From The Washington Monthly ~~ One Bugle, No Drums: The Marines at Chosin Reservoir. The Korean War is a big hole in most Americans' knowledge of history. In obscurity, it ranks right down there with the War of 1812 and the Spanish American War.

But this 'police action,' which lasted from 1950 to 1953, was a bloody business -- nearly 55,000 Americans and almost a million Koreans and Chinese died on the harsh Asian peninsula. In winter, they were struck by howling winds and temperatures that dropped to 40 degrees below zero. In summer, they were overwhelmed by heat. In the desperate fighting around the Pusan Perimeter in 1950, U.S. forces fuffered nearly as many casualties from heat exhaustion as from enemy fire.

But the Korean War was also, once the unprepared U.S. occupation forces in Japan and the hastily-raised conscript army were shaken down and hardened by combat, the occasion of some of the fines military feats in U.S. history.

Hopkins was the commanding officer of one of the three infantry regiments of the 1st Marine Division -- the division military historians contend was one of the finest fighting forces, if not the finest ever, in the long annals of warfare. Hopkins's battalion made its surprise attack in the middle of a snow storm on the Chinese 178th Regiment that held the hills over the Funchilin Pass. Although the Marines were outnumbered three to one, the Chinese regiment was nearly destroyed. That victory was crucial to the safe retreat of thousands of Marines and U.N. forces from the mountains near Chosin Reservoir.

If One Bugle, No Drums shows U.S. forces at their best, it also shows some of their leaders at their worst. The tactical brilliance of General Douglas MacArthur, the U.N. forces' commander, deserted him after his daring amphibious landing at Inchon. The North Korean army was destroyed, and South Korea's territory was restored, but MacArthur convinced himself and most of his subordinate Army commanders that there was no reason to believe that the Chinese would enter the war even if the U.N. forces drove all the way north to the Yalu River--despite growing evidence from displaced North Koreans that thousands of Chinese troops were hiding in the villages, forests, hills, and mines of that desolate country. At least 300,000 chinese troops were already in North Korea when the Marines and the Army landed.

The Army commanders accepted MacArthur's assurances and neglected to put out adequate patrols and other security, which cost them tragically. Major General Oliver P. Smith, the commander of the Marine division, took his local intelligence seriously, which was one reason his division survived intact.

Although the Marines and Army were to attack from different directions through the mountains, their commanders couldn't communicate directly with each other, but had to go through headquarters in Tokyo -- one of the main reasons we were defeated in North Korea. (And a lesson that was forgotten in the Grenada operation.)
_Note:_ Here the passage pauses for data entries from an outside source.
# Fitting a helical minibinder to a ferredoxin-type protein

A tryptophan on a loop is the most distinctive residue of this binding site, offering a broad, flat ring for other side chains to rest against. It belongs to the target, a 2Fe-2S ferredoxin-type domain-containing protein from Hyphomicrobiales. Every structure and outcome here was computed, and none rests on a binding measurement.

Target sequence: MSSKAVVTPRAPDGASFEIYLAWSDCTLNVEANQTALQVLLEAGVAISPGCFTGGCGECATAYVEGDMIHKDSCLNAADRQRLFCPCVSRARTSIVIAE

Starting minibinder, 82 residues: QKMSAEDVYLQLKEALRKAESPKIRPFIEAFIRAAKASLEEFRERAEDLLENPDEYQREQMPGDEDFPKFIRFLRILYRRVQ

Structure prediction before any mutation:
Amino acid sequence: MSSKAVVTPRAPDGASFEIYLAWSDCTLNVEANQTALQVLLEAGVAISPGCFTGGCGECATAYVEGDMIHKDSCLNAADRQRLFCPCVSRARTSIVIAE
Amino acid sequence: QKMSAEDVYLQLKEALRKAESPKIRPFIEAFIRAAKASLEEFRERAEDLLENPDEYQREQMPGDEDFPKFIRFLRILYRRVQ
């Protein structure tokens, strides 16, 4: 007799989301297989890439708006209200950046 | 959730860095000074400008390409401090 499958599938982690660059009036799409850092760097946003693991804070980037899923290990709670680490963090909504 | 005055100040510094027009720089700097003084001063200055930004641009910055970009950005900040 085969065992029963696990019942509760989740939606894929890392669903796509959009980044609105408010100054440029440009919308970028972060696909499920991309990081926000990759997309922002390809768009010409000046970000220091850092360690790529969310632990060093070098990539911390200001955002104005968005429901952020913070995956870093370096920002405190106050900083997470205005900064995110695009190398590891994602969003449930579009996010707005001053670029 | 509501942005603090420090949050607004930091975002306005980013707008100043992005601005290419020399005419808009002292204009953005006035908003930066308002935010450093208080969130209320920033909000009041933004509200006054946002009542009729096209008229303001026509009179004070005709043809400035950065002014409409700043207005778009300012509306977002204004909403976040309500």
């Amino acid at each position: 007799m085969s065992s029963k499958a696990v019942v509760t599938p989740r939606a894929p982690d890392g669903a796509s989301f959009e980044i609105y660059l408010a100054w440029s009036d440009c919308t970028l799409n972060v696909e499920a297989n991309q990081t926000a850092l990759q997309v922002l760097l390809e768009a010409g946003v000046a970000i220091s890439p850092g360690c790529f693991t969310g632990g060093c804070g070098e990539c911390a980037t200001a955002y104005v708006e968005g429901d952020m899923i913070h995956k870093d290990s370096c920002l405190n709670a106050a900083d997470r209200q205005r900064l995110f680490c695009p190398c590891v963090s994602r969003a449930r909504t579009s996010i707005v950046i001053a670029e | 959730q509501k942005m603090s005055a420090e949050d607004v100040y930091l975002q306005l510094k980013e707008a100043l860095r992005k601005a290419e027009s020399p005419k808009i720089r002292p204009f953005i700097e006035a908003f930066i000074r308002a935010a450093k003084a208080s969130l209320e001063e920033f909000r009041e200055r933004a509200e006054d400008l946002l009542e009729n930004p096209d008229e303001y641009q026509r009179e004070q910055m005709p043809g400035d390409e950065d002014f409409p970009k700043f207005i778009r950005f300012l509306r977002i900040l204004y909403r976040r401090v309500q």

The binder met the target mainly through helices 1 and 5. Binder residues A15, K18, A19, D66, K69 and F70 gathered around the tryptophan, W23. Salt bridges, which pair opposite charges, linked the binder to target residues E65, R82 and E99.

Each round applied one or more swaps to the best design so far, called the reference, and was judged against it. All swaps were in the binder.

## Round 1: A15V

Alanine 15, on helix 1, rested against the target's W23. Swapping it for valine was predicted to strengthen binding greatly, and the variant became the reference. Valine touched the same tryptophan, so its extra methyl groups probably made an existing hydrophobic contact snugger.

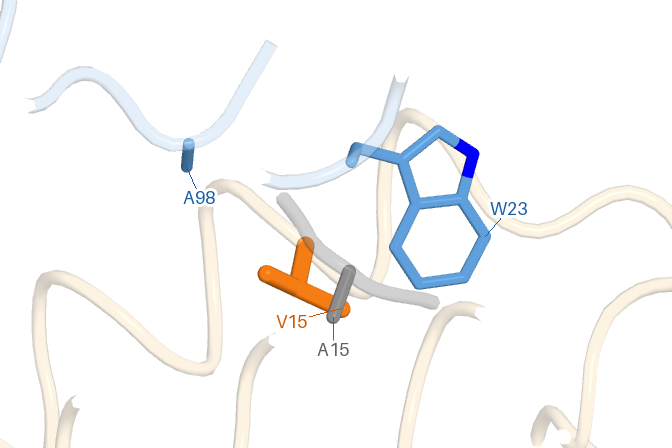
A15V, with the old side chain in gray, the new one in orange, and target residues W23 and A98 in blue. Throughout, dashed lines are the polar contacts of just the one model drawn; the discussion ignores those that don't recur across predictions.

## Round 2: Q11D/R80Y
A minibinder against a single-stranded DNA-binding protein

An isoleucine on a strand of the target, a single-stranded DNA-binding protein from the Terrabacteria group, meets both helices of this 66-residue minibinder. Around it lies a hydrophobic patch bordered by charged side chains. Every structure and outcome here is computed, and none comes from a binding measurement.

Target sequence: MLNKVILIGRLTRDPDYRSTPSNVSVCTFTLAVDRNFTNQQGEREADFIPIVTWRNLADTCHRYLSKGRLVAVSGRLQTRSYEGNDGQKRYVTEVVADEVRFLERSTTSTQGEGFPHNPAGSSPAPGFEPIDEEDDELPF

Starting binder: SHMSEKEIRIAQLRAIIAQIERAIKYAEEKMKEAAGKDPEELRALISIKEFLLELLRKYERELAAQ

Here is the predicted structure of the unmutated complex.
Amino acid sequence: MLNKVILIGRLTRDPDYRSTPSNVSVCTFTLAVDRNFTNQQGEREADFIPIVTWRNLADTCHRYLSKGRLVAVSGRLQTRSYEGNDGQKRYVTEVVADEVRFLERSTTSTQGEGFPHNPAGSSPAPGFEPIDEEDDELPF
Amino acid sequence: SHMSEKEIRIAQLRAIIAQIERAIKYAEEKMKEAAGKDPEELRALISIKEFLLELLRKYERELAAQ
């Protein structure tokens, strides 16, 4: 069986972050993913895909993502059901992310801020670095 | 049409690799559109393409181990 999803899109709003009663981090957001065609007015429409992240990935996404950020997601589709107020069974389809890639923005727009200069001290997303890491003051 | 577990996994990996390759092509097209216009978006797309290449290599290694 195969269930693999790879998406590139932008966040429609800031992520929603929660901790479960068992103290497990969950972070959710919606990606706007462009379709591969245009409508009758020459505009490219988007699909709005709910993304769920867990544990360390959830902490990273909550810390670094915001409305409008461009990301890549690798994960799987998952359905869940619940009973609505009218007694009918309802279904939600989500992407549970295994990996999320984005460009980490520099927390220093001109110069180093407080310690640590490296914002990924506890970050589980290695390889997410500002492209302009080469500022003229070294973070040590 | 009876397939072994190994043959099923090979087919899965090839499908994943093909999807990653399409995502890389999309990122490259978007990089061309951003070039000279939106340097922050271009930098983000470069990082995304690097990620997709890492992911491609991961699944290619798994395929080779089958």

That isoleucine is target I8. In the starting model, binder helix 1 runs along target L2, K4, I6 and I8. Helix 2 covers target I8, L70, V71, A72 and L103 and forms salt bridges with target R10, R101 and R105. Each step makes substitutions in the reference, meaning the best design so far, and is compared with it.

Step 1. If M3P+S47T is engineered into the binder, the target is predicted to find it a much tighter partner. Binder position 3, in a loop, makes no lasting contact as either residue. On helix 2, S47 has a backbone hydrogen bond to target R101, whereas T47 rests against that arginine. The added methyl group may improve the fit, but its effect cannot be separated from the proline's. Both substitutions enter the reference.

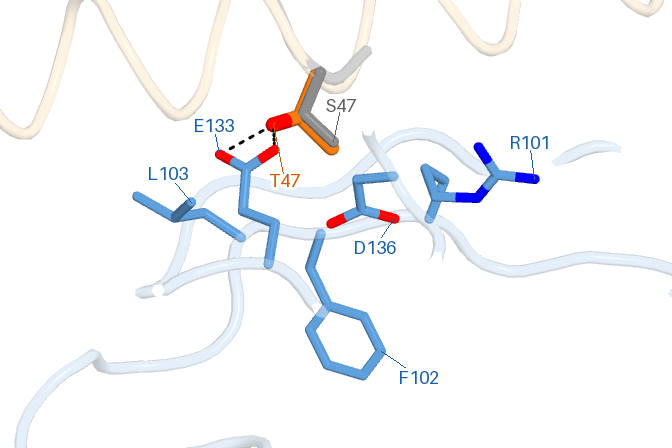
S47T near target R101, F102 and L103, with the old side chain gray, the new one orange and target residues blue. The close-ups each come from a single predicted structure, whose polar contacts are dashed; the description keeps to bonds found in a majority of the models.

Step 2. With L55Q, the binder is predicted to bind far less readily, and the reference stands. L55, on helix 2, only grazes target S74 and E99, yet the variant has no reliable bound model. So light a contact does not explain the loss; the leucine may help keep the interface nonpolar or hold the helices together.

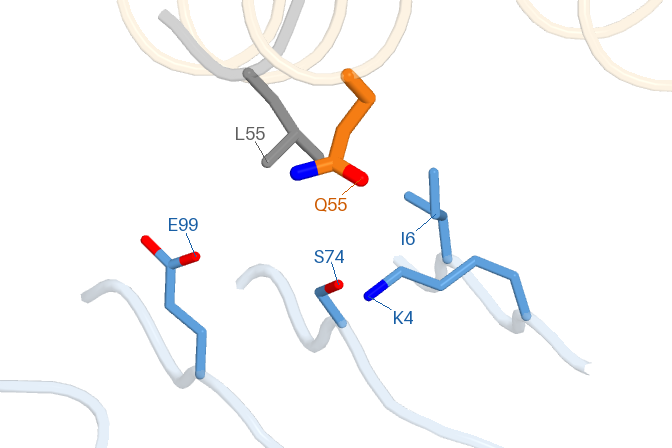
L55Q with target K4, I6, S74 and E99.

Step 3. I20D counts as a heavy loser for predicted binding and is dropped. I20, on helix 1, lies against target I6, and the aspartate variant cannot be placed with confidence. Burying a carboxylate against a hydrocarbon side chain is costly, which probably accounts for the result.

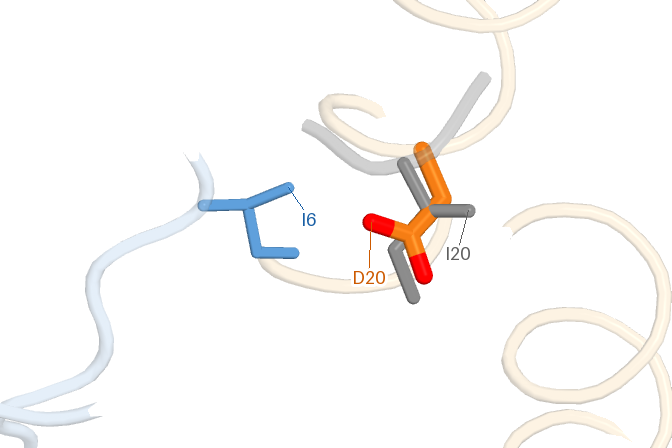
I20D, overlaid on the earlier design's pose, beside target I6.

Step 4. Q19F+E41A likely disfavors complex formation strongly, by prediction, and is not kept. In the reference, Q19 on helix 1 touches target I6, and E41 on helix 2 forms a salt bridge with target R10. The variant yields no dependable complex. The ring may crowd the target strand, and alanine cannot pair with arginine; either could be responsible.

Hopkins offers another major reason. Although he credits tactical air support of the ground forces as the most effective backup they had, he blames the indiscriminate bombing of 'strategic' targets, many of which had no military value whatsoever, for turning the North Korean civilians against the U.N. forces. As a result, the North Koreans began to help the Chinese with their supply routes -- even though the Chinese, who were ill equipped for the brutal winter and therefore desperate for food and shelter, had forced many Koreans out of their homes and villages. The rate of Chinese artillery fire increased substantially. Until then, says Hopkins, the Koreans have been willing sources of intelligence for the Americans. It was a lesson that should have been heeded 15 years later in Vietnam.